The seers claimed that all prophecy was vain because the gods could not be bound. There was some truth in that, and at times Ingeld thought she could watch sixty-sixty futures dancing, as if the Bright Ones debated their plans in a vast divine committee. But the Maynists were not entirely correct, for Veslihans never claimed to see beyond their own realms. The peasant wife muttering prayers to her cooking fire differed only in degree from Ingeld, initiate of the highest level and first among the Daughters, seeking guidance on the future of Kosord in the sacred flames at the summit of the temple. One ruled a hovel and the other a palace, but both of those were households sacred to holy Veslih. If the goddess chose to make Her intentions known, the other gods would not interfere.
Last night, as was her custom, Ingeld had led the acolytes in prayer in the adytum. Inexplicably, she had seen Benard Celebre in the dark between the embers, indicating danger. That he was in peril was no surprise and she was overdue to warn him of the latest troubles, but the omens seemed to imply that the danger was to the city, which made no sense. She had been sufficiently concerned to send a herald around to his shack. He had not been home and she needed no divine guidance to guess that he was sleeping elsewhere, for he still had an astonishing ability to inspire women to mother him. At dawn she had visited the adytum again; again she had seen him, and this time heading for the palace. Images in a brazier could not compare with those in the sacred hearth itself, so she had decided on a full pyromancy, sending Sansya to the assize in her stead and warning Molith to admit Benard when he arrived.

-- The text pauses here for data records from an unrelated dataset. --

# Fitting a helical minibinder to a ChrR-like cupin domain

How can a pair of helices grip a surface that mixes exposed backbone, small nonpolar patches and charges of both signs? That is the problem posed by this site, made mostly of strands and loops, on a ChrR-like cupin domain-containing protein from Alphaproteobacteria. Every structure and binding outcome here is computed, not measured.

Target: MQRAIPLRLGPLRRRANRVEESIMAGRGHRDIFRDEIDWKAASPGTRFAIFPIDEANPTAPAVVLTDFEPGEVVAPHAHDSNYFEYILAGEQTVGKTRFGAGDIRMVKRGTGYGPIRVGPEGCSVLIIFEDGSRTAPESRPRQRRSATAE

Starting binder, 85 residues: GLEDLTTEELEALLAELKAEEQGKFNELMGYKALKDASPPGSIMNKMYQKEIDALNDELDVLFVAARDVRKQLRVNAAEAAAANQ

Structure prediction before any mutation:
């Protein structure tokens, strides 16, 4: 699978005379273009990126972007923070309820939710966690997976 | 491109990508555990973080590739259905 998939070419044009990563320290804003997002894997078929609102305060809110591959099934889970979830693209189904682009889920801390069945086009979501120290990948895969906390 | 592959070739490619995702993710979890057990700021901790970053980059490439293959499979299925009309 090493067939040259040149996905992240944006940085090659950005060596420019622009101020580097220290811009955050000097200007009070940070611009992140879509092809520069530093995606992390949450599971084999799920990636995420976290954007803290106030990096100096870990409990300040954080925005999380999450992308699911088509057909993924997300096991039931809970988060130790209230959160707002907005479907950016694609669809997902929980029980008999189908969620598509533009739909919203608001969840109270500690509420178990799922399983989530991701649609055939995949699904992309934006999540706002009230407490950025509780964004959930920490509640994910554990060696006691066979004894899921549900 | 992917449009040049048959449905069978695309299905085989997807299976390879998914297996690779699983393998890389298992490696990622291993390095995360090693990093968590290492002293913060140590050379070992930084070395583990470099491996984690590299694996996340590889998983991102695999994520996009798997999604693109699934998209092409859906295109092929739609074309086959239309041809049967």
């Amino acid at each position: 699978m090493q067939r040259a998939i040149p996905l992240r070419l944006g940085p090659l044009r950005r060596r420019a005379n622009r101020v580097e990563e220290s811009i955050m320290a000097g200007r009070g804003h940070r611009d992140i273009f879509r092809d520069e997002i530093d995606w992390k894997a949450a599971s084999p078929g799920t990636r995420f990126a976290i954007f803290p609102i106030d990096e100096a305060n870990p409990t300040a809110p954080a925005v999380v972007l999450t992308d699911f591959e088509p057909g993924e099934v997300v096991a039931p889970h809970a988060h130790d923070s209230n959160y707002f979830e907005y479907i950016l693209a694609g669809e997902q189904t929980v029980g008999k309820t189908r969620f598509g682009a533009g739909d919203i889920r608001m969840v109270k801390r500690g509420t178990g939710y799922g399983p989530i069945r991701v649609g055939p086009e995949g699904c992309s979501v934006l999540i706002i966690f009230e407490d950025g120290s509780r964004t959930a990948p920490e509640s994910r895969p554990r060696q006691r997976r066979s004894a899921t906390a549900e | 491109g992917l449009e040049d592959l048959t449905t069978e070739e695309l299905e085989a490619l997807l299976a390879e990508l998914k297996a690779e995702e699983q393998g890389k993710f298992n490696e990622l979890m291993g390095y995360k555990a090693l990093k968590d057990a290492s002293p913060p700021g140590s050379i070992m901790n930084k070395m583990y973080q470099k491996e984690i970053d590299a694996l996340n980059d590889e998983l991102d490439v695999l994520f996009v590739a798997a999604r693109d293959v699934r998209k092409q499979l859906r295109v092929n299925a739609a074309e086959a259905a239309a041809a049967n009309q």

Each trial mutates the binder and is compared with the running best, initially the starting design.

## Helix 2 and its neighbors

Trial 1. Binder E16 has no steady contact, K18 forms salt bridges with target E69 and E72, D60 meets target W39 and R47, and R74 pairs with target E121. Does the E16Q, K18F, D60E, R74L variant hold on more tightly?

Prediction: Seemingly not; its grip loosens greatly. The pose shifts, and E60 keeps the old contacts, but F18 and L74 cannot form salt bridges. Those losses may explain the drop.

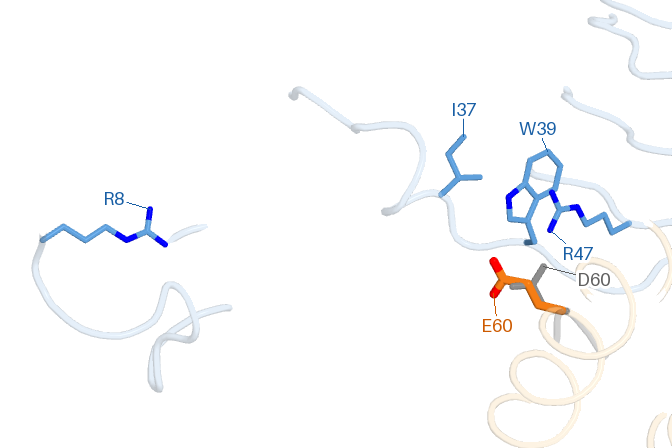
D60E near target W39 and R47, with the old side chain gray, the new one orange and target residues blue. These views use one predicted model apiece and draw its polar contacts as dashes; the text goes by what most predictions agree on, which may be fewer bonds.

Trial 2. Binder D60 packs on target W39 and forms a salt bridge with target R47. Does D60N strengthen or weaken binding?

That he was bound for Horold's audience had never occurred to her, but in the very first true images, she spied him already in the balcony of the court. The portents for Kosord were clearer than any she had seen in years—a baby shining, a letter shadowed, a boat that was sometimes good, sometimes bad. Those would be the sparks to ignite the blaze, but beyond them she spied only tumult and confusion and shadow. Time and again as images formed, the coals collapsed, obscuring them as if the gods had determined to set great events in motion without agreeing upon their outcome. But why everywhere Benard? Wherever she'd looked, there was Benard in the background. Baby, letter, boat, death, death, death... and always Benard. Why was he suddenly so important?
♦
Pyromancy was an ordeal that left her simultaneously exalted and exhausted. When it was over, two acolytes supported her while she addressed the anxious crowd that had gathered.
"I foresee no great evil," she told them. "Unsettled times approach, but the gods are merciful. Be mindful of them and the troubles will pass." They knelt to her as she descended the steps; she entered thankfully through the bronze doors, out of painful sunlight into the women's quarters, shadowed and cool.